Herndobler v. Rippen

Mr. Justice Benson

delivered the opinion of the court.

Plaintiff submits two assignments of error, for which his learned counsel earnestly contend: First, it is insisted that there was sufficient competent testimony to support the verdict; and, second, that the court exceeded its powers in entering a judgment of dismissal as to defendants Phillip and Cecelia Eippen.

1. In considering the first of these assignments, it will be noted that the complaint charges active participation in the acts complained of, by all these defendants, and does not allege any parental or guardianship relation, nor Is there any allegation that the defendant Cecil is of such tender years or inexperience as to cast upon the parents a liability for negligence arising out of passive acquiescence in the torts of the *26minor son. There is no evidence in the record sustaining the charge that the parents aided, abetted or suggested to the son, Cecil, any of the acts relied upon for a recovery.

The general rule at common law is that a parent is not liable in damages for the independent negligent act of his minor child, merely by reason of that relation. Judg’e Cooley, in his work on Torts, declares the settled doctrine thus:

“A father is not liable, merely because of the relation, for the torts of his child, whether the same are negligent or willful. He is liable only on the same grounds that he would be liable for the wrong of any other person, as that he directed or ratified the act, or took the benefit of it, or that the child was at the time acting as his servant”: 1 Cooley on Torts (3 ed.), 180.

The case of Palm v. Ivorson, 117 Ill. App. 535, is a case which aptly illustrates what we regard as a correct application of the doctrine, and from it we quote:

“A father is not liable for the tort of his infant child upon the ground alone that he is the father. A person who negligently places in the hands of, or authorizes the use by another person of, a dangerous instrument or article under such circumstances that he has reason to know that it is likely to produce injury, is liable for the natural and probable consequences of his act, to any person injured who is not himself at fault. ’ ’

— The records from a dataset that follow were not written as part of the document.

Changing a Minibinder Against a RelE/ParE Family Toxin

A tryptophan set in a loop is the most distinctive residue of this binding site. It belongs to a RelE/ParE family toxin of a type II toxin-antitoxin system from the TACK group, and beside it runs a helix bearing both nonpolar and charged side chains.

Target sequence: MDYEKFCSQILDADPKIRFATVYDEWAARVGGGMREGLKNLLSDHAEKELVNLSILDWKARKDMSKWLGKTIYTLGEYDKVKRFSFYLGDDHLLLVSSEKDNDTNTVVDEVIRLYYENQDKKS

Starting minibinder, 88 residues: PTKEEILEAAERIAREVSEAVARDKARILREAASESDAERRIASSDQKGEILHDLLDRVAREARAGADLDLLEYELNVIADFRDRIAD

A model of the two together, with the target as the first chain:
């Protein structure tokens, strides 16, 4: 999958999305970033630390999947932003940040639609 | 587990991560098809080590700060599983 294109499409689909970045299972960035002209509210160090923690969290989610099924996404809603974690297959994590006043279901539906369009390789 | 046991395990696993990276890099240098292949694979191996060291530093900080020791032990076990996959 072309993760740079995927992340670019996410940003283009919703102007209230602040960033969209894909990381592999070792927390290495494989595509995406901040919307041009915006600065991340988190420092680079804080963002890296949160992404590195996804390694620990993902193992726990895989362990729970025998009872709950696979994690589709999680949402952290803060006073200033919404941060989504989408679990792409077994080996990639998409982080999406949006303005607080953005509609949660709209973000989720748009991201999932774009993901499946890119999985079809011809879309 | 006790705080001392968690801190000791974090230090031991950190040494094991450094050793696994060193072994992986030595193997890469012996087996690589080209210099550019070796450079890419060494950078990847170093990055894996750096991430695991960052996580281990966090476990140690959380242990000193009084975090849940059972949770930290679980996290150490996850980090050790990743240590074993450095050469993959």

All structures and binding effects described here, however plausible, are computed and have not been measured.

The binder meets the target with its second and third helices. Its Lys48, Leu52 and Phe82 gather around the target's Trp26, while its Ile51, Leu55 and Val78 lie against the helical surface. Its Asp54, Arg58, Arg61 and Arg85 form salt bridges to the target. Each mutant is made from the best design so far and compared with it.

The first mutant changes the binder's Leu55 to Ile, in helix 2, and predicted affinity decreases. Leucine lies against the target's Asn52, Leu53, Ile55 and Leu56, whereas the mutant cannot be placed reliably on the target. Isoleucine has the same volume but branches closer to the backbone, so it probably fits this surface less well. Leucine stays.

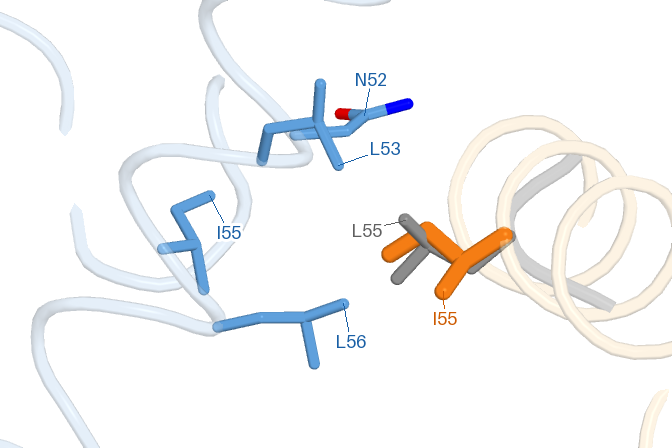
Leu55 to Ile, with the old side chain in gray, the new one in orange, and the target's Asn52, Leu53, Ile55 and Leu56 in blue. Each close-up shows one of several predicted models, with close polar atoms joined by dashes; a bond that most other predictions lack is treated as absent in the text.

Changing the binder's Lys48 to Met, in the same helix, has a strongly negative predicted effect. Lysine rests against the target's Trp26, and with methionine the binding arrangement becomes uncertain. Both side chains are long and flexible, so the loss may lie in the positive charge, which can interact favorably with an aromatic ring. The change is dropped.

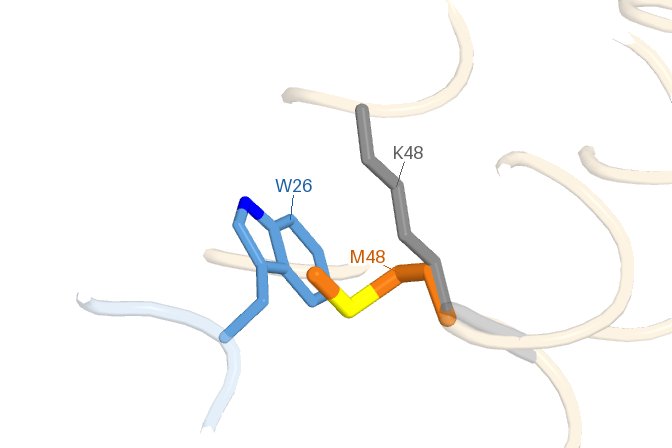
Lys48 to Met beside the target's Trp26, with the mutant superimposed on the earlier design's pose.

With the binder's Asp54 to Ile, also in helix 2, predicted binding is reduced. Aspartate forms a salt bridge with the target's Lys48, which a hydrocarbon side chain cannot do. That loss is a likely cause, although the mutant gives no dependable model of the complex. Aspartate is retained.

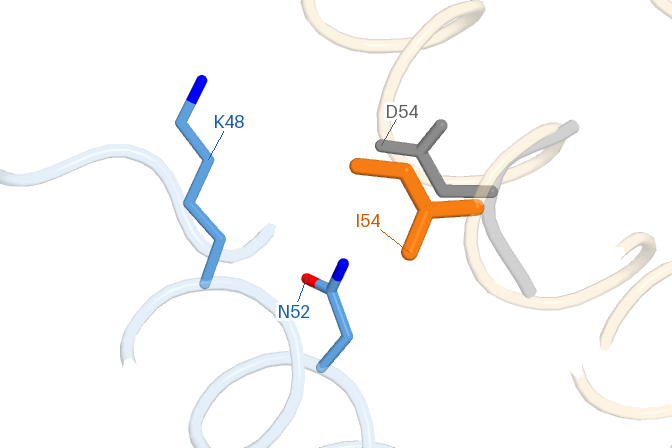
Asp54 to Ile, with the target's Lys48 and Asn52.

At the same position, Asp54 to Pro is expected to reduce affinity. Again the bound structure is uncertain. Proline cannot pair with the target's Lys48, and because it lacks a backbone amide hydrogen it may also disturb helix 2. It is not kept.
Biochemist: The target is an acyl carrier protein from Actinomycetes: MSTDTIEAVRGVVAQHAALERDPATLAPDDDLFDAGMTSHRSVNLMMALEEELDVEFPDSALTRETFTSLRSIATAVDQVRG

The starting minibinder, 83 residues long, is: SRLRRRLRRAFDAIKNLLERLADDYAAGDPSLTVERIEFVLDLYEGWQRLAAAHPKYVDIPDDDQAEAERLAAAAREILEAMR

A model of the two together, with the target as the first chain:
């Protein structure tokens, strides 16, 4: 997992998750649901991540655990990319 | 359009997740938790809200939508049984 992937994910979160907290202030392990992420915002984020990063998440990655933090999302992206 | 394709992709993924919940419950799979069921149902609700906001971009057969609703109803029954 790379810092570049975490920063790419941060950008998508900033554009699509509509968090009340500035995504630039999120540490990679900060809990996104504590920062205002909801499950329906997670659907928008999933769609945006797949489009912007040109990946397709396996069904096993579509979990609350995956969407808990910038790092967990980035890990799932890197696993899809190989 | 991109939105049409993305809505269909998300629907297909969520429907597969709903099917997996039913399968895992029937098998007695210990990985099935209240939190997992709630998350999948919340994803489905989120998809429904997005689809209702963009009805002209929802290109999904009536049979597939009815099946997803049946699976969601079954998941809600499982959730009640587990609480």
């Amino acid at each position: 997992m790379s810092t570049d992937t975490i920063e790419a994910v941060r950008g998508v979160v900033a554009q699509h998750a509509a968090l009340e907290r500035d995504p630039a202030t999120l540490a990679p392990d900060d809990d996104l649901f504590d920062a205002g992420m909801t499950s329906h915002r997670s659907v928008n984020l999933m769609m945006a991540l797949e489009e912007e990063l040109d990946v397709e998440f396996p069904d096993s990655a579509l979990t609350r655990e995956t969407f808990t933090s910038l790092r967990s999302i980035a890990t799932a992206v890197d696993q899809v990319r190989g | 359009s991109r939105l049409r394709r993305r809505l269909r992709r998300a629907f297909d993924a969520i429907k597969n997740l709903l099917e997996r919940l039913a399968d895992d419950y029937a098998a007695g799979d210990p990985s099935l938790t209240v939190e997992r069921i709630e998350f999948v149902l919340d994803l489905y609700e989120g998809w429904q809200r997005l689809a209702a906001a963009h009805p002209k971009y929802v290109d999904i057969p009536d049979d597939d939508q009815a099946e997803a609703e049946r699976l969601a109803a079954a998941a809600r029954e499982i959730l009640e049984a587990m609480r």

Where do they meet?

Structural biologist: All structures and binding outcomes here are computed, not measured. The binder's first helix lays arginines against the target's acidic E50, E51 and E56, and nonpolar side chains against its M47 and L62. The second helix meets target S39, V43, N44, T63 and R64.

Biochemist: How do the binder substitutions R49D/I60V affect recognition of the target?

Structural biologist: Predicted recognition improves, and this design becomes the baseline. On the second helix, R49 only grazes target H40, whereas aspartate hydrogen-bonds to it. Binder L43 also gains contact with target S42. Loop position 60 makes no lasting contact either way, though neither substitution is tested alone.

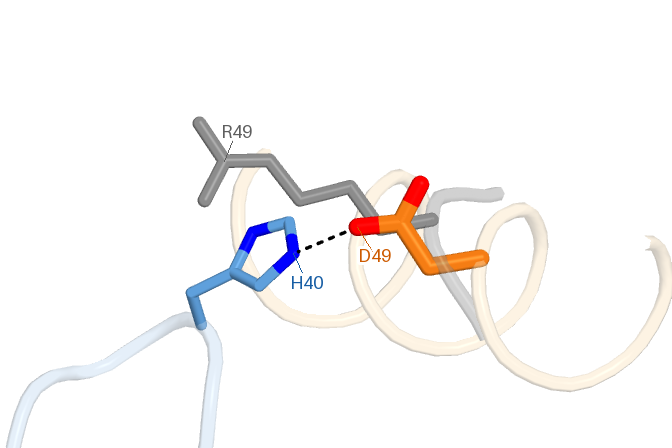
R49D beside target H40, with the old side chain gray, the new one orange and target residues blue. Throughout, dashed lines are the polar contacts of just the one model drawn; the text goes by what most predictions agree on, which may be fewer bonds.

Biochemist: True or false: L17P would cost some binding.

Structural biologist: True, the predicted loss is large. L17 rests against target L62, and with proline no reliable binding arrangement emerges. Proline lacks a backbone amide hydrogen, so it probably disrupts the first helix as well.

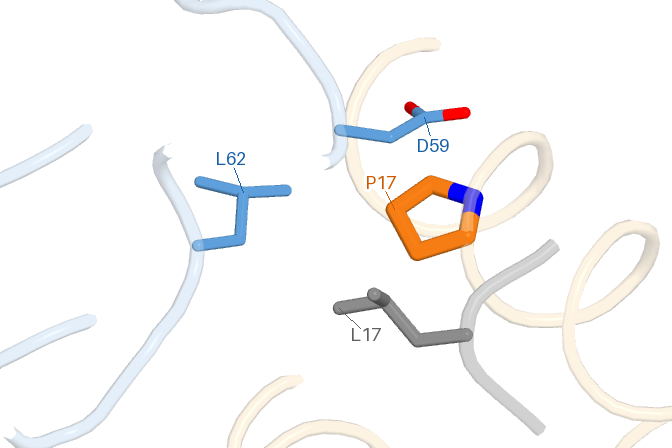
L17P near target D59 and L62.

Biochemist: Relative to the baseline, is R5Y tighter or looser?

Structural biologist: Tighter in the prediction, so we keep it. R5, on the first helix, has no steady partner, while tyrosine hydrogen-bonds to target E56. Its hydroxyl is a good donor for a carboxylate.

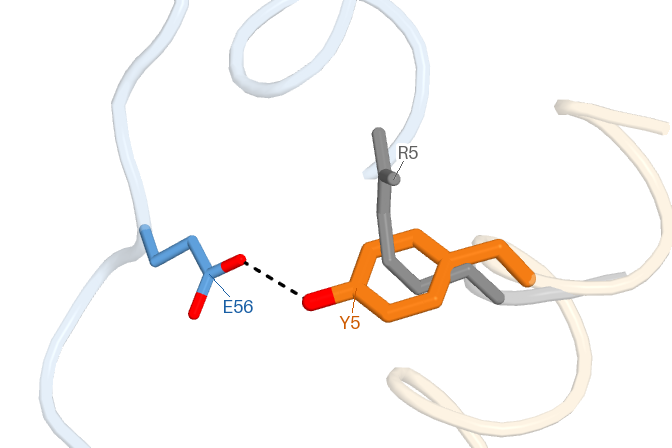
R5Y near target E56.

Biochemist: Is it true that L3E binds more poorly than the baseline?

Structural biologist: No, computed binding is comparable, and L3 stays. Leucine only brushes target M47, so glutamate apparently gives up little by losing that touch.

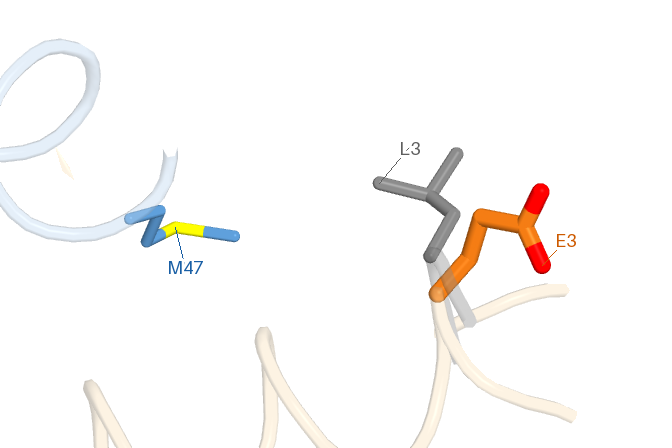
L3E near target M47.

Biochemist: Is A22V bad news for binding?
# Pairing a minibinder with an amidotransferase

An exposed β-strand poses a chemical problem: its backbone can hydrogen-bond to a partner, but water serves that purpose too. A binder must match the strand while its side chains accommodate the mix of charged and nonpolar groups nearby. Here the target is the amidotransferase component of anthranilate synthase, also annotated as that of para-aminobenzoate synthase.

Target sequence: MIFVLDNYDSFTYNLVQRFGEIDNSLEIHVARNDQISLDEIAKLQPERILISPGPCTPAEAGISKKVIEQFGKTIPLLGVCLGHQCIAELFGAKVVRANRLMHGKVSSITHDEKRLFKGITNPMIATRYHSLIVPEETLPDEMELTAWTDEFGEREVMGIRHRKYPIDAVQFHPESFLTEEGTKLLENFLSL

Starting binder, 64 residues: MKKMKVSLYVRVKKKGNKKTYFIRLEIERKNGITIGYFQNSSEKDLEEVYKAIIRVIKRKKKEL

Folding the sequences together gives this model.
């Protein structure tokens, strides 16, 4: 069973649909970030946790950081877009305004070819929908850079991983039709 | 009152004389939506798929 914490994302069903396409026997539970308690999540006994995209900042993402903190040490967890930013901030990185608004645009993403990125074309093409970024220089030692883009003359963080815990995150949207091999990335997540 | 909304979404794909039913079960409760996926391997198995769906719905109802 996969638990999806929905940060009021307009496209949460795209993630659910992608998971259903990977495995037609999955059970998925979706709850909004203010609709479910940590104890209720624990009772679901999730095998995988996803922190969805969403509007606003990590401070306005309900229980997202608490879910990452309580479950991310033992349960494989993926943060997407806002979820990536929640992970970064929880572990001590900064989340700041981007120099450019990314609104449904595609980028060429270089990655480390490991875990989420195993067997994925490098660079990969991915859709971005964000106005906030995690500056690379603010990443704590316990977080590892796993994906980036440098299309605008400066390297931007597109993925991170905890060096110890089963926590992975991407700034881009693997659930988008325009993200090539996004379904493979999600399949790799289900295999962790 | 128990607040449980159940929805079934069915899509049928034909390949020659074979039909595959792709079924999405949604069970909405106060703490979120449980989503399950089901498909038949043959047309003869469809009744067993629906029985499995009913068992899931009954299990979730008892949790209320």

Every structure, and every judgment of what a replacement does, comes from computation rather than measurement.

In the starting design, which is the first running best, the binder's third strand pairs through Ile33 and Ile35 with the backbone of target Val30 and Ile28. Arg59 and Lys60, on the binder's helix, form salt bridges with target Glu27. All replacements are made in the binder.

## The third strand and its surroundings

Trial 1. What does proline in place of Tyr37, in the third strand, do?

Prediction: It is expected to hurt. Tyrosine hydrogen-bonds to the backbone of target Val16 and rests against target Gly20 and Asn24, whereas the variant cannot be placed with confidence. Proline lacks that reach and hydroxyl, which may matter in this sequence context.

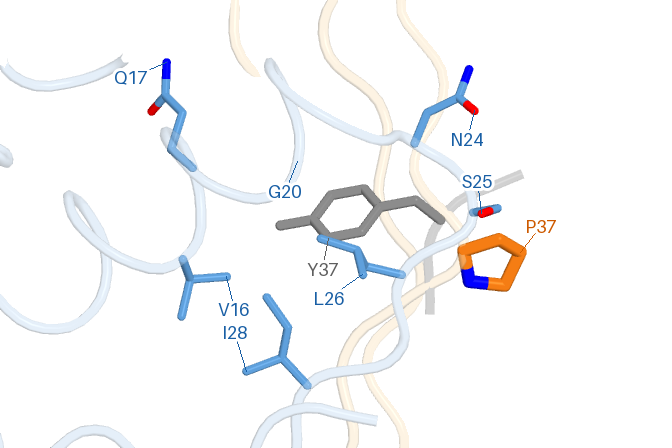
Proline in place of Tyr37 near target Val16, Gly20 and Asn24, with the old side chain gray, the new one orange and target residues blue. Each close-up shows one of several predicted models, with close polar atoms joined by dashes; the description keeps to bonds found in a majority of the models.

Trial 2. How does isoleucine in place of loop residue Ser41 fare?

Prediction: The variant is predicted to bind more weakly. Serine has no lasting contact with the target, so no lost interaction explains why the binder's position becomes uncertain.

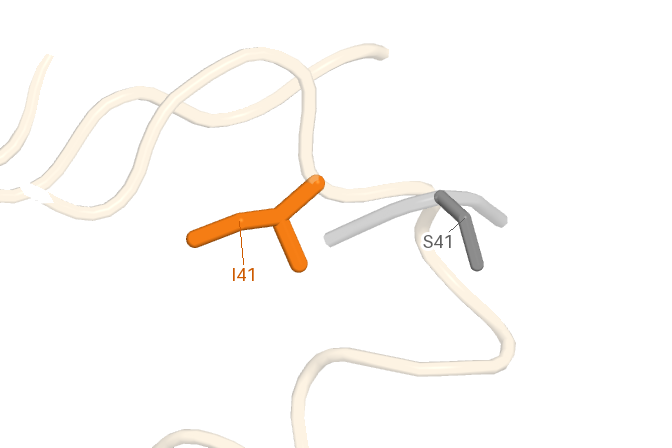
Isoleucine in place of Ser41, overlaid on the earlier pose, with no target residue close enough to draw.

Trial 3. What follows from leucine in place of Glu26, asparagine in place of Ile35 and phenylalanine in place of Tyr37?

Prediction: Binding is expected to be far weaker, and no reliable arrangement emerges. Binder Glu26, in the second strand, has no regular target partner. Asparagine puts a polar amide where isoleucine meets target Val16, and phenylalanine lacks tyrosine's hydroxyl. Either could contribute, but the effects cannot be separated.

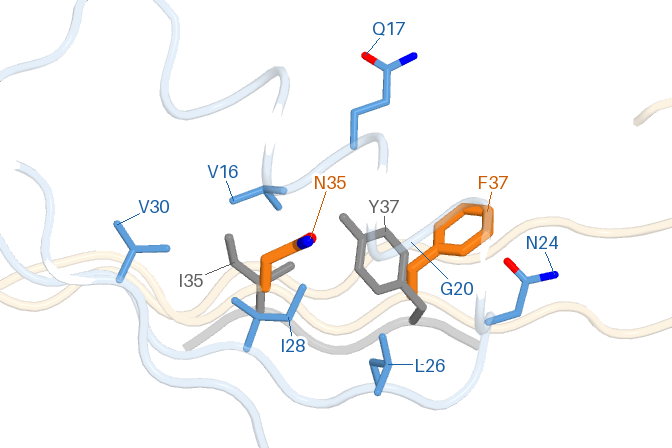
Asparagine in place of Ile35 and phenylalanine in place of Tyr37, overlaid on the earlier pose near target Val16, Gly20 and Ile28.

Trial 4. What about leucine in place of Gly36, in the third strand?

Again, in the same opinion we read:

“Such danger cannot be reasonably anticipated from permitting a boy 12 years old to have and use a gun when he is experienced in the use of guns, is acquainted with their construction and the proper mode of carry*27ing, handling and discharging them, and has been careful in their use. ’ ’

The court in the case cited held that the trial court should have directed a verdict.

In the case at bar the defendant Cecil Rippen was at least 16 years old, was familiar with the use of firearms, and had owned and used a rifle at the age of 9 years. We are of the opinion that the trial court should have directed a verdict for the adult defendants.

2. We now consider the second assignment of error. It appears to be the established doctrine that a trial court exceeds its powers when, upon motion for a new trial, it sets aside a verdict, in whole or in part, and enters a final judgment without such trial. As a general rule, this doctrine is a wise one, although cases may-arise in which it produces unsatisfactory results. The case at bar is a striking example of the embarrassment to which it may lead. The court below should have directed a verdict for the defendants Phillip and Cecelia Rippen. If the cause were to be sent back for a new trial, the result must necessarily be the same. A new trial would be an obviously futile thing. When it appears that justice has been done and that a new trial would result in the same judgment, the action of the lower court will not be reversed for erroneous rulings.

The judgment is affirmed. Affirmed.

Mr. Chief Justice Moore, Mr. Justice McBride and Mr. Justice Burnett concur.